Gaddafis Bildungswüste

In der Gaddafi-Ära waren Lehrinhalte an den Universitäten ideologisch gefärbt, Studenten konnten Prüfungen bestehen, weil sie sich besonders patriotisch zeigten oder über gute Beziehungen zum Regime verfügten. Das soll sich nun gründlich ändern, wie Alfred Hackensberger aus Tripolis berichtet.

Von Alfred Hackensberger

Die Universität von Tripolis liegt auf einem, riesigen, unüberschaubaren Gelände, auf dem man ein Auto braucht, um von Fakultät zu Fakultät zu kommen. "Freies Libyen" steht an der Mauer des Pförtnerhauses. Auf dem Dach flattert die rot-schwarz-grüne Fahne der Revolution.

Die Wachen am Eingang haben viel zu tun, seit das Semester wieder begonnen hat. "Wir haben über 120.000 Studenten und ein Lehrpersonal von rund 5.000 Personen", erklärt Dr. Feisel Khrekshi, der neue Dekan der größten libyschen Universität. "Bei einer Bevölkerung von nur sechs Millionen zeigt das, wie wichtig diese Institution für den Neuaufbau des Landes ist."

Khrekshi sitzt im Büro des vormaligen Leiters, der entlassen wurde und gegen den ein Untersuchungsverfahren läuft. Es ist ein fast 100 Quadratmeter großes Zimmer mit einem riesigen, überdimensionierten Schreibtisch.

Hörsaal der Universität Tripolis; Foto: privat
Studieren wie es dem Revolutionsführer gefällt: An den libyschen Universitäten wurde als Lehrmethode auf stures Memorieren von Fakten und Daten gesetzt. Viele Lehrbücher waren aus ideologischen Gründen verboten.

​​Khrekshi, der gelernte Gynäkologe arbeitet hier sieben Tage die Woche, nicht weniger als zwölf Stunden täglich. "Wir fangen bei Null an und da muss man anpacken." Es gebe soviel zu tun, denn fast alles müsse neu organisiert und restrukturiert werden. Man ist auf der Suche nach neuen Professoren, erstellt neue Lehrpläne und neue Studienmaterialen. "Das Gaddafi-Regime hat eine Wüste hinterlassen. "Wir stehen vor einem Scherbenhaufen und brauchen einfach alles."

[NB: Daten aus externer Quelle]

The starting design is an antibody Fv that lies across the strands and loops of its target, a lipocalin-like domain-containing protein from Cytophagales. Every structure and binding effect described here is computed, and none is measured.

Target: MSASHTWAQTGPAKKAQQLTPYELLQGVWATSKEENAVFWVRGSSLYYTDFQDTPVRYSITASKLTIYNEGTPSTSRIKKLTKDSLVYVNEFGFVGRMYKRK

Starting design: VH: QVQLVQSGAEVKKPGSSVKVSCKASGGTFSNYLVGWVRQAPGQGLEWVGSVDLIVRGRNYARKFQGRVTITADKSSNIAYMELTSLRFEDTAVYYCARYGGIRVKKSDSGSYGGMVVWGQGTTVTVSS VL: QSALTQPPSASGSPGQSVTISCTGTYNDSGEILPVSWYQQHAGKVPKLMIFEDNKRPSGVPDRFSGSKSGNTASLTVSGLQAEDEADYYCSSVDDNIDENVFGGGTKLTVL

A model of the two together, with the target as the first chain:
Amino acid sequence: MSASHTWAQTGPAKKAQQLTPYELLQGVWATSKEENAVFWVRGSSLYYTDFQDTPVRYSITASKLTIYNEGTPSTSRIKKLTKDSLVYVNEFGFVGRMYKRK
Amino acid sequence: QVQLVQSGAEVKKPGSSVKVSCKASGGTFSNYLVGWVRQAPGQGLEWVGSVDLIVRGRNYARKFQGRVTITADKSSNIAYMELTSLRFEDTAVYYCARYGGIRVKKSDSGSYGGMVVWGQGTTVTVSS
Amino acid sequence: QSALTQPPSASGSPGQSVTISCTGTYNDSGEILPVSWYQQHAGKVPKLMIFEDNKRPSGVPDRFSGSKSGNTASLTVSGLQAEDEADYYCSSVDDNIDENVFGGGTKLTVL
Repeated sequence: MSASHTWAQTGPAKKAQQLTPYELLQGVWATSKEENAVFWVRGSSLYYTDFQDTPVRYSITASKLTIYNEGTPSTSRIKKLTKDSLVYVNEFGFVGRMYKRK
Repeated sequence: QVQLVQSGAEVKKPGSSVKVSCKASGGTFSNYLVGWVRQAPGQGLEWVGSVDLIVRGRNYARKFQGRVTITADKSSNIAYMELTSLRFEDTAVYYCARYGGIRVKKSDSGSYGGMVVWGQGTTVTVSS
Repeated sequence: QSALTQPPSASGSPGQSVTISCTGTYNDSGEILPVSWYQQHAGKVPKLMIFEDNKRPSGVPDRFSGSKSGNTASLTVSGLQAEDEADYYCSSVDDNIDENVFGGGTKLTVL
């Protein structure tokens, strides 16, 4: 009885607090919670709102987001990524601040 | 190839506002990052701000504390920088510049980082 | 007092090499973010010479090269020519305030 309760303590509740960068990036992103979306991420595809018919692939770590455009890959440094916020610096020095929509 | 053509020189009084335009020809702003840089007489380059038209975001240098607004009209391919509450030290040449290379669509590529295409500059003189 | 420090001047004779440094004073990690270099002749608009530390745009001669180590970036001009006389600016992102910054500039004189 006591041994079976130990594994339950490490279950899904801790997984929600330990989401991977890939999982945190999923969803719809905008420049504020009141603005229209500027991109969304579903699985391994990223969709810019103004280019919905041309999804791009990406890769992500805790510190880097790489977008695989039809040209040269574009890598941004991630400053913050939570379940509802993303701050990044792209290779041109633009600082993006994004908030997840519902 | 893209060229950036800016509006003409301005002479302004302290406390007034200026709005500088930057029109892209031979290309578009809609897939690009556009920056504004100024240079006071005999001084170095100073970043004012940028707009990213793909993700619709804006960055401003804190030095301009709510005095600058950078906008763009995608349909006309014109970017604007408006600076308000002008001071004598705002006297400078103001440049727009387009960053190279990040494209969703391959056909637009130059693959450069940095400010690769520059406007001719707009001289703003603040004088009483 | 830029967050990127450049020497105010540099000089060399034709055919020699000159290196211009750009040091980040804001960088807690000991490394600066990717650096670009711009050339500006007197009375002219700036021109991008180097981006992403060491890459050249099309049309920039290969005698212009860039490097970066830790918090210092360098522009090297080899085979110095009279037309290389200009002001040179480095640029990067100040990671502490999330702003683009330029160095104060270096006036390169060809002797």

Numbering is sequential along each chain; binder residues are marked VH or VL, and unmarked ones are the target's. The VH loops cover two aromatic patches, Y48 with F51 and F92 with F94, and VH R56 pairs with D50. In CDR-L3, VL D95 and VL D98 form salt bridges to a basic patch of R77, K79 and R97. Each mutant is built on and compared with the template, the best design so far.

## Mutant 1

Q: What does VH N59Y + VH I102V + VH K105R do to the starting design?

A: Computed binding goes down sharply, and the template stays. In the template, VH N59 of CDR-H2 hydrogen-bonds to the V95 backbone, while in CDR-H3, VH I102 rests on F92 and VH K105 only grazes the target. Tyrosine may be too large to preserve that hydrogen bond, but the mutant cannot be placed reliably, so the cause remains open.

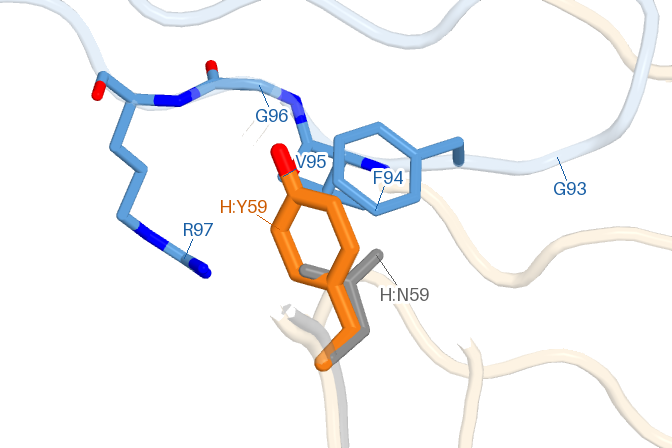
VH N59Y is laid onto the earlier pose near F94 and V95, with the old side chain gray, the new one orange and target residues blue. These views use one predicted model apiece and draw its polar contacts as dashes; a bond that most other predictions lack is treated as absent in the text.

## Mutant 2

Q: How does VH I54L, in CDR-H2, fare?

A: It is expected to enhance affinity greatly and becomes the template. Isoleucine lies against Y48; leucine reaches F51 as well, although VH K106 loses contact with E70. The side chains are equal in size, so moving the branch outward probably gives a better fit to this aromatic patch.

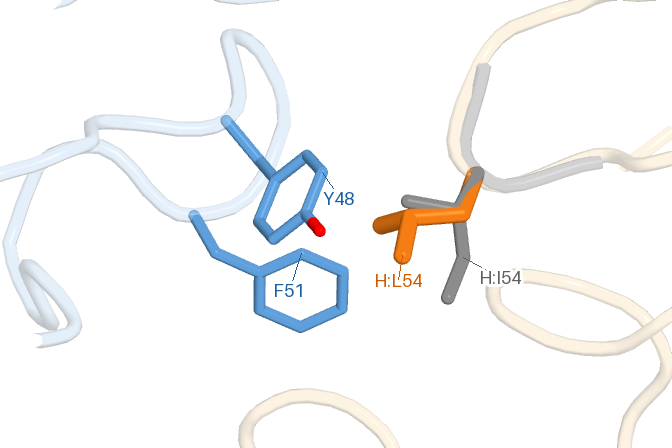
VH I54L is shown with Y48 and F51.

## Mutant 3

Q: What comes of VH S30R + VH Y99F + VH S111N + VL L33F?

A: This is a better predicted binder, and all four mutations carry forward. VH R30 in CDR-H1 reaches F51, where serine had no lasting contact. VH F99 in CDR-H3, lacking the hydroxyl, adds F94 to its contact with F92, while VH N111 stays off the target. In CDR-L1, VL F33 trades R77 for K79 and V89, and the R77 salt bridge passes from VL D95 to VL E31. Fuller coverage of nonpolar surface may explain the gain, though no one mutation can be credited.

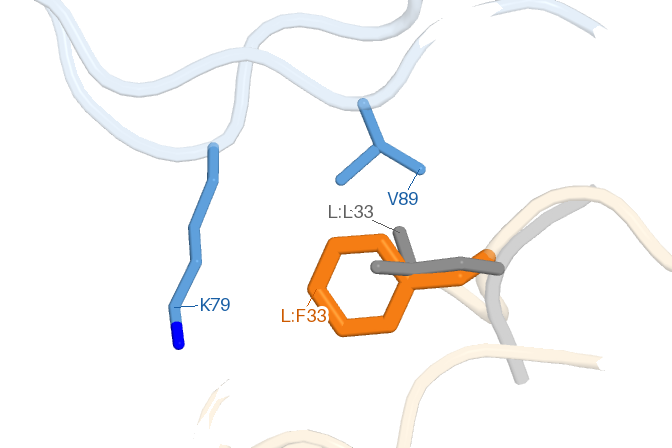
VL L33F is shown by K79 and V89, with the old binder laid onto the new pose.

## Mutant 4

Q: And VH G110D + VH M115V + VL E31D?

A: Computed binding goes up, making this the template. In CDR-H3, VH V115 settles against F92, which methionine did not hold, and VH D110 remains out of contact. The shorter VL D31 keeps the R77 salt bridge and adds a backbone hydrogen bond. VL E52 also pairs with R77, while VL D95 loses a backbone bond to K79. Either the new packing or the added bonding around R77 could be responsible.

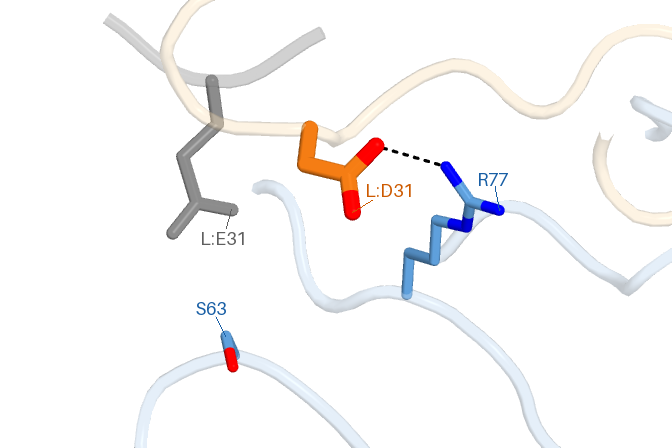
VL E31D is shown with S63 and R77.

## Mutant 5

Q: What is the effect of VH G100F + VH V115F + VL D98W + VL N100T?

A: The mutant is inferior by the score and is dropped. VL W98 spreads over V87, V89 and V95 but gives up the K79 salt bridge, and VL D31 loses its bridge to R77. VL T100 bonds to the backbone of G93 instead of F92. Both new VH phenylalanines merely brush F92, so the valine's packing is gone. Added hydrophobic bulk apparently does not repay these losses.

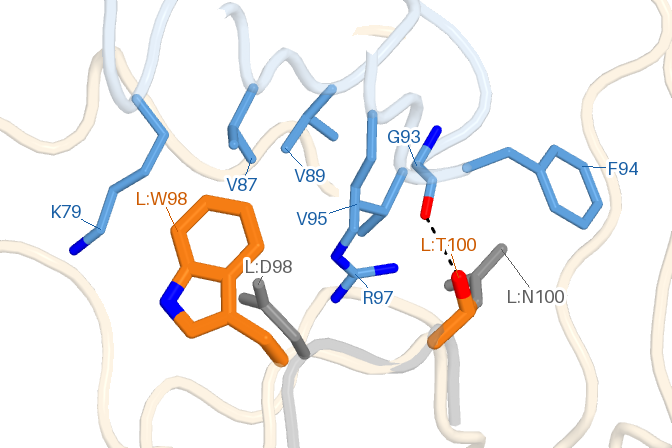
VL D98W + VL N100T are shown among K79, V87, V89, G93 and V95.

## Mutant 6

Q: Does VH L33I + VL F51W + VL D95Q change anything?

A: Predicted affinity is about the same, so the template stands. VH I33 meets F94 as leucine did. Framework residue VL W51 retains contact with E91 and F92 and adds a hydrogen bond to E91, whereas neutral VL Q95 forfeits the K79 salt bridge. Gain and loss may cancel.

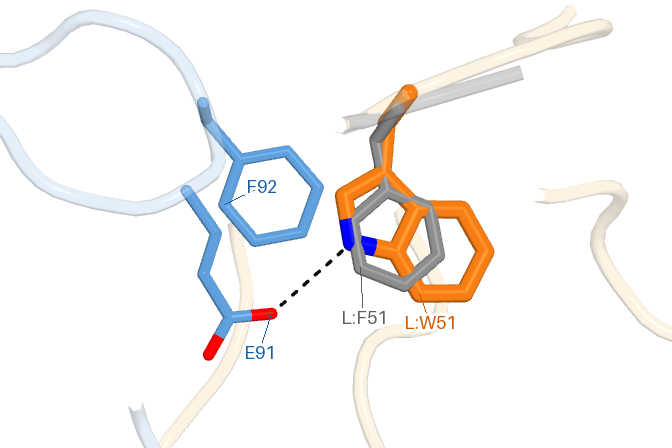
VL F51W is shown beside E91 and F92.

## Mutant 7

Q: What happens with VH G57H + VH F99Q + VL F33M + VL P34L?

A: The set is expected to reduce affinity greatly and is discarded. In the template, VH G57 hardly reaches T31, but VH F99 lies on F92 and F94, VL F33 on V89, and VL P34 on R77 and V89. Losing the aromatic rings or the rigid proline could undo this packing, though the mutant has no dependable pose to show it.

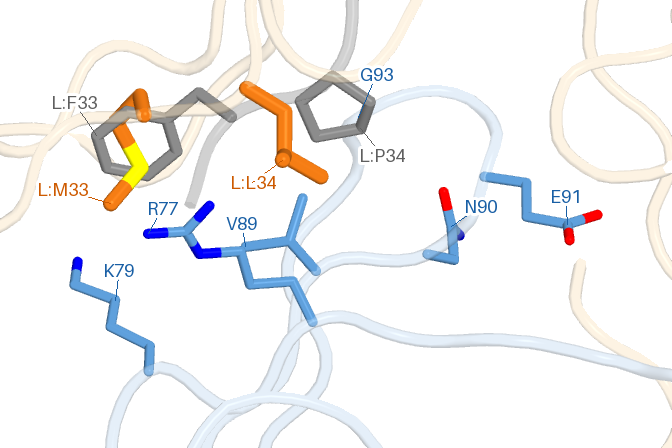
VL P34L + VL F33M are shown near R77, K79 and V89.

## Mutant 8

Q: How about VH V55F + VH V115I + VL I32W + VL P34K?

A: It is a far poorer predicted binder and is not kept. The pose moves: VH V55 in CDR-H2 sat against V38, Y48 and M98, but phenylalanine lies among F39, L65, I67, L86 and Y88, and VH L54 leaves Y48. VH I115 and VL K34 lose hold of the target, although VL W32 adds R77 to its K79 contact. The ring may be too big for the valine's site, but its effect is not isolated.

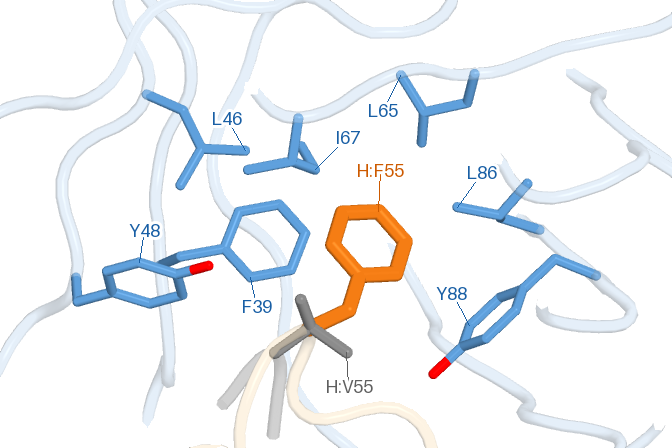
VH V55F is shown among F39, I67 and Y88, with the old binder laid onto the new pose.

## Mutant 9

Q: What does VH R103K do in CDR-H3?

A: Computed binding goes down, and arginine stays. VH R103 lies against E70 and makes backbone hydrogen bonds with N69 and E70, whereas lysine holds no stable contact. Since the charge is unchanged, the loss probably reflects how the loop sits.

Bildungsleitfaden "Grünes Buch"

Unter Gaddafi sei das gesamte Bildungssystem eine Katastrophe gewesen und die Universität ein Musterbeispiel dafür. "Gelehrt wurde nicht. Es ging um Kontrolle und Glorifizierung des Führers", so Khrekshi. Soziologie oder Politik seien nur auf das "Grüne Buch" konzentriert gewesen. Jene Fibel, die aus der Feder Gaddafis stammte und die er als ideologische Basis des libyschen Staates festsetzte.

"Selbst Geographie war nicht neutral. Gaddafi benannte nach Gutdünken, Flüsse, Gegenden oder auch Länder neu." Studiengänge wie Anthropologie gab es einfach nicht. "Das muss alles ganz neu eingerichtet werden", sagt der 55-jährige Dekan. Gleichzeitig müsse auch noch eine Neufassung der libyschen Geschichte erstellt werden. Sie sei auf Anweisungen von oben immer wieder verändert worden.

Improvisation gefragt

Khrekshi hat eine Kommission eingesetzt, die möglichst schnell eine neue Geschichtsschreibung liefern soll. "Jeder Hochschulabsolvent muss sie ab sofort beherrschen." Man könne doch die jungen Leute nicht mit Gaddafis Version in die Welt entlassen, fügt Khrekshi an. "Es ist ein Neuanfang, bei dem die Professoren vorerst gezwungen sind, in ihren Seminaren und Vorlesungen zu improvisieren, aber im Zuge der Freiheit macht das niemand etwas aus."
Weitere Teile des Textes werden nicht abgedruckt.